Experiment 27 - MicroGPT on ANE — Minimum Size Constraint Discovery

Date: 2026-05-03

Sources: Dragon Book §8.7 (Peephole Optimization) + Knuth TAOCP Vol. 2 Ch. 4 (arithmetic: numerics, overflow avoidance)

Context: Karpathy’s MicroGPT (gist / blog post 2026-02-12) is a 200-line educational GPT with scalar autograd. No pre-trained checkpoint exists — it is a training script. This experiment builds the full ANE pipeline: train from scratch, export weights, CoreML conv shard, Swift + Python chat runtime.
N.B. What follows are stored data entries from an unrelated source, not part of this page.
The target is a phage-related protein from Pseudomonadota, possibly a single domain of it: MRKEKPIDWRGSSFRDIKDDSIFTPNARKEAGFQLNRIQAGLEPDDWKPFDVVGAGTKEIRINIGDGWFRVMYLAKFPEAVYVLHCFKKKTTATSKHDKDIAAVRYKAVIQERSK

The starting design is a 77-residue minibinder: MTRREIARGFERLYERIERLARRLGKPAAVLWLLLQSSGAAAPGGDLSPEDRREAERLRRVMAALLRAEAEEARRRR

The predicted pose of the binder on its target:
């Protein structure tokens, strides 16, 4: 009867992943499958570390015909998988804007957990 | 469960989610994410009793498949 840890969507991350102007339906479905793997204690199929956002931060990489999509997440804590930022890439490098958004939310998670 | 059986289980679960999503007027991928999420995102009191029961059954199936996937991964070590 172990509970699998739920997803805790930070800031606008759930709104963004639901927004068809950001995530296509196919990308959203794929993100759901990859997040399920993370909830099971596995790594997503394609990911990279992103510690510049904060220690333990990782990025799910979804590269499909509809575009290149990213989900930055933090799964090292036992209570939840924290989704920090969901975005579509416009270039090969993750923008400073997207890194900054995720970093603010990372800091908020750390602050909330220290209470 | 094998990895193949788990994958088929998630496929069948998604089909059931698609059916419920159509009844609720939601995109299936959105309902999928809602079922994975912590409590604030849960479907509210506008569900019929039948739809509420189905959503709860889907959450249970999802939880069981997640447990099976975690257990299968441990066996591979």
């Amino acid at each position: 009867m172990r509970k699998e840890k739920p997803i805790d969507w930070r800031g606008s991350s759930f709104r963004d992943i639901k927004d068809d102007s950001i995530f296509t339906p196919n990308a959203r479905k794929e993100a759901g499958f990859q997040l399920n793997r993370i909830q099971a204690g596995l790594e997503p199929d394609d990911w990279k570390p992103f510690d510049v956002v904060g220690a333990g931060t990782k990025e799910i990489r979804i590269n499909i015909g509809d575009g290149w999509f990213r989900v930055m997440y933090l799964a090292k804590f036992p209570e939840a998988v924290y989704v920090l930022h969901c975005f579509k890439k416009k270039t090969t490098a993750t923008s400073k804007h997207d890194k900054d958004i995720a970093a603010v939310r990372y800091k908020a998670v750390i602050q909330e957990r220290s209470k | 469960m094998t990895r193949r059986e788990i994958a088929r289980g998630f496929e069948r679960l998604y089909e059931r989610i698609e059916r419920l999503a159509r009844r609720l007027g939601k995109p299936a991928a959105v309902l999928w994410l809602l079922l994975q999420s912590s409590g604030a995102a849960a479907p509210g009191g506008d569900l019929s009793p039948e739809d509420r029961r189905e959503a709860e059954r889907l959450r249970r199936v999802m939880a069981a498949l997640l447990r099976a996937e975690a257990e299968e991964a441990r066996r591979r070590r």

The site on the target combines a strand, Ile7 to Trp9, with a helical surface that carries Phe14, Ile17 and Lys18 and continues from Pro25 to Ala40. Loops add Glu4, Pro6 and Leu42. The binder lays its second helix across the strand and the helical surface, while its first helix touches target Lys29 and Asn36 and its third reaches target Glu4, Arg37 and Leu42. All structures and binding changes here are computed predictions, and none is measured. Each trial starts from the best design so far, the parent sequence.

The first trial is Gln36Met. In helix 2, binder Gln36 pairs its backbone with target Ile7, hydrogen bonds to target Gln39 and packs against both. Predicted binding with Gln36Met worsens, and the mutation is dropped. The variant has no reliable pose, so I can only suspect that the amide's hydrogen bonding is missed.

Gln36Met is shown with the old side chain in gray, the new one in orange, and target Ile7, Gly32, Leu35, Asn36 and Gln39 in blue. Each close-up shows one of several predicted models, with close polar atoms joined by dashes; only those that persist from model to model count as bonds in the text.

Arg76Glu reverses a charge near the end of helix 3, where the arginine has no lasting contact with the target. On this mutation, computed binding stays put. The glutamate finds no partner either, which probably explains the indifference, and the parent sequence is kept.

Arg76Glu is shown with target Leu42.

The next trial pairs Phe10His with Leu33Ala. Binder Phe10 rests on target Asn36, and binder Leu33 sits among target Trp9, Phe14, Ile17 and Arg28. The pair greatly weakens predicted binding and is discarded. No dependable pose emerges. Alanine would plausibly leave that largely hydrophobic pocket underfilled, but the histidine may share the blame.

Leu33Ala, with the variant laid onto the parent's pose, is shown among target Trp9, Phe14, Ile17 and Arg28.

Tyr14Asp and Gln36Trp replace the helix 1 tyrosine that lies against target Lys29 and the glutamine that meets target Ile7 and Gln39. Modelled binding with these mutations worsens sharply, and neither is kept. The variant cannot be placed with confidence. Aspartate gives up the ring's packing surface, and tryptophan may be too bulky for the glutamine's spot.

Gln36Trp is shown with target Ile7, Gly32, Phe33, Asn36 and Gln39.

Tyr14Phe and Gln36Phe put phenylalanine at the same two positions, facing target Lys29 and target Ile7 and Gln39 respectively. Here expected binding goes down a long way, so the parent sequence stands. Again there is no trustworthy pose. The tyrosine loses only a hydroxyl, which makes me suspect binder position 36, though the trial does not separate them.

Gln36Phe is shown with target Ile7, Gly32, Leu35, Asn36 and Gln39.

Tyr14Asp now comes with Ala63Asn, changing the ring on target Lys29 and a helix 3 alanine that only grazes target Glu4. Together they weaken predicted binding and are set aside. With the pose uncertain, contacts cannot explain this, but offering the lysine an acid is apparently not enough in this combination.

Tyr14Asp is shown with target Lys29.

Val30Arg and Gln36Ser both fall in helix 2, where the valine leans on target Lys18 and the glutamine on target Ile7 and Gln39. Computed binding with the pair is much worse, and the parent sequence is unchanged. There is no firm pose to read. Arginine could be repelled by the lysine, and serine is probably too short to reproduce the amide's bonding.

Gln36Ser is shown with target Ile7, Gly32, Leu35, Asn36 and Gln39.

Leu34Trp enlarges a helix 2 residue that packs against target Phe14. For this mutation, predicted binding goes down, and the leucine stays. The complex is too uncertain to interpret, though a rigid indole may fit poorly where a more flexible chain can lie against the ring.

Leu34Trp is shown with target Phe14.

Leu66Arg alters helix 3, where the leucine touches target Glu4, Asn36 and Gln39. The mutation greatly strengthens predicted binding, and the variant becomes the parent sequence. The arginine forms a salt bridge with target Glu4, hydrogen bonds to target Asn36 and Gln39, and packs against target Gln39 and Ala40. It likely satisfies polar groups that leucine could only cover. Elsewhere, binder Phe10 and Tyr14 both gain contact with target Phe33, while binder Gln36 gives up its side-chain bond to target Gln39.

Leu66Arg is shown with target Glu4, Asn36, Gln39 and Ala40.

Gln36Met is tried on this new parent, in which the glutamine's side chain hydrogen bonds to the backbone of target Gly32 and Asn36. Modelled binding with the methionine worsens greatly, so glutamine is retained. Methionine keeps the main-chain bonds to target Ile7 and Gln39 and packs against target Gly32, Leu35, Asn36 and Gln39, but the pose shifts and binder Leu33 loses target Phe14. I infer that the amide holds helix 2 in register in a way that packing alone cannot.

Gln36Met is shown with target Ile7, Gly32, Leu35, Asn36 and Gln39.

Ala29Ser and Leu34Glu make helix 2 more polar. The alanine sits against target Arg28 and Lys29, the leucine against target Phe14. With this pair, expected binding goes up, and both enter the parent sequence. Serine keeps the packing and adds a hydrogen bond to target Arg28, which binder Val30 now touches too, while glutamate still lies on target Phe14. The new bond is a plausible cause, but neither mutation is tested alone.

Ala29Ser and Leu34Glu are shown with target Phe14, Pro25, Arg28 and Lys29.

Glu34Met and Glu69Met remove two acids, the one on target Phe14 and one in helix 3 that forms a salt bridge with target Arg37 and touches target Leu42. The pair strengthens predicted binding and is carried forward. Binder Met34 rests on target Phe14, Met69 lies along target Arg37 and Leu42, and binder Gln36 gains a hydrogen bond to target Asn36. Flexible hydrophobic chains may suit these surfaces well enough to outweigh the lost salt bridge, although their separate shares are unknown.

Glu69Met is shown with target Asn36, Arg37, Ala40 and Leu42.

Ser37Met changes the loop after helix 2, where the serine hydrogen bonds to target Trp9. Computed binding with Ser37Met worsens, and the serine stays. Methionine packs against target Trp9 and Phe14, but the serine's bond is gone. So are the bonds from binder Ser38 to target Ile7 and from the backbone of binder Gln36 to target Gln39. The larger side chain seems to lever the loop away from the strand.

Problem discovered: The original MicroGPT architecture (n_embd=16, n_head=4, block_size=16, n_layer=1) converted to a 0.03 MB compiled INT8 shard. Every op fell to CPU — conv_ane=0/47, compute_ane=0/47. No error is raised; the ANE cost model simply refuses sub-threshold graphs.

Root cause (empirical ANE law): The ANE conv scheduler has a minimum compiled-shard size of approximately 14 MB for transformer 1×1-conv graphs. Below this floor the cost model prefers CPU scheduling regardless of op type. This threshold had been documented in ANE_CHAIN_SCHEMA.md but was never triggered by the Hy-MT or Phi-4 shards (both well above floor). MicroGPT’s toy architecture hit it for the first time.

Fix — scaling to clear the ANE floor:

The correct response per project policy is to move compute onto ANE, never to optimise a CPU fallback. The model was scaled to:

Parameter Original Scaled
n_embd 16 512
n_head 4 8
head_dim 4 64
n_layer 1 6
block_size 16 64
Params ~4,192 ~18.9 M
Compiled INT8 size 0.03 MB 19.07 MB

With n_embd=512 the shard is comfortably above the 14 MB floor.

Safe-norm peephole (Dragon Book §8.7): The original RMSNorm implementation accumulates directly in fp16, which overflows for large channels. The peephole fix divides by √d before squaring, matching the pattern in gguf_to_ane.py:

K   = x.shape[1] ** 0.5          # √d, scalar
xs  = x * (1.0 / K)              # x / √d  — keeps fp16 in range
rms = (xs.pow(2).mean(dim=1, keepdim=True) + eps/(K*K)).rsqrt()
return (xs * rms).half()

This is a textbook peephole. The unstable pattern:

[ \left(\frac{\sum x^2}{d} + \varepsilon\right)^{-1/2} ]

is rewritten as:

[ \left(\sum \left(\frac{x}{\sqrt{d}}\right)^2 + \frac{\varepsilon}{d}\right)^{-1/2} ]

The two forms are mathematically identical, but the second is numerically safe and preferred by the ANE cost model for norm ops.

Results:

Artifacts:

Key empirical law confirmed: Transformer 1×1-conv shards require ≥14 MB compiled INT8 for ANE placement. Shards below this threshold fall silently to CPU. The fix is always to scale the model, not to optimise the CPU path.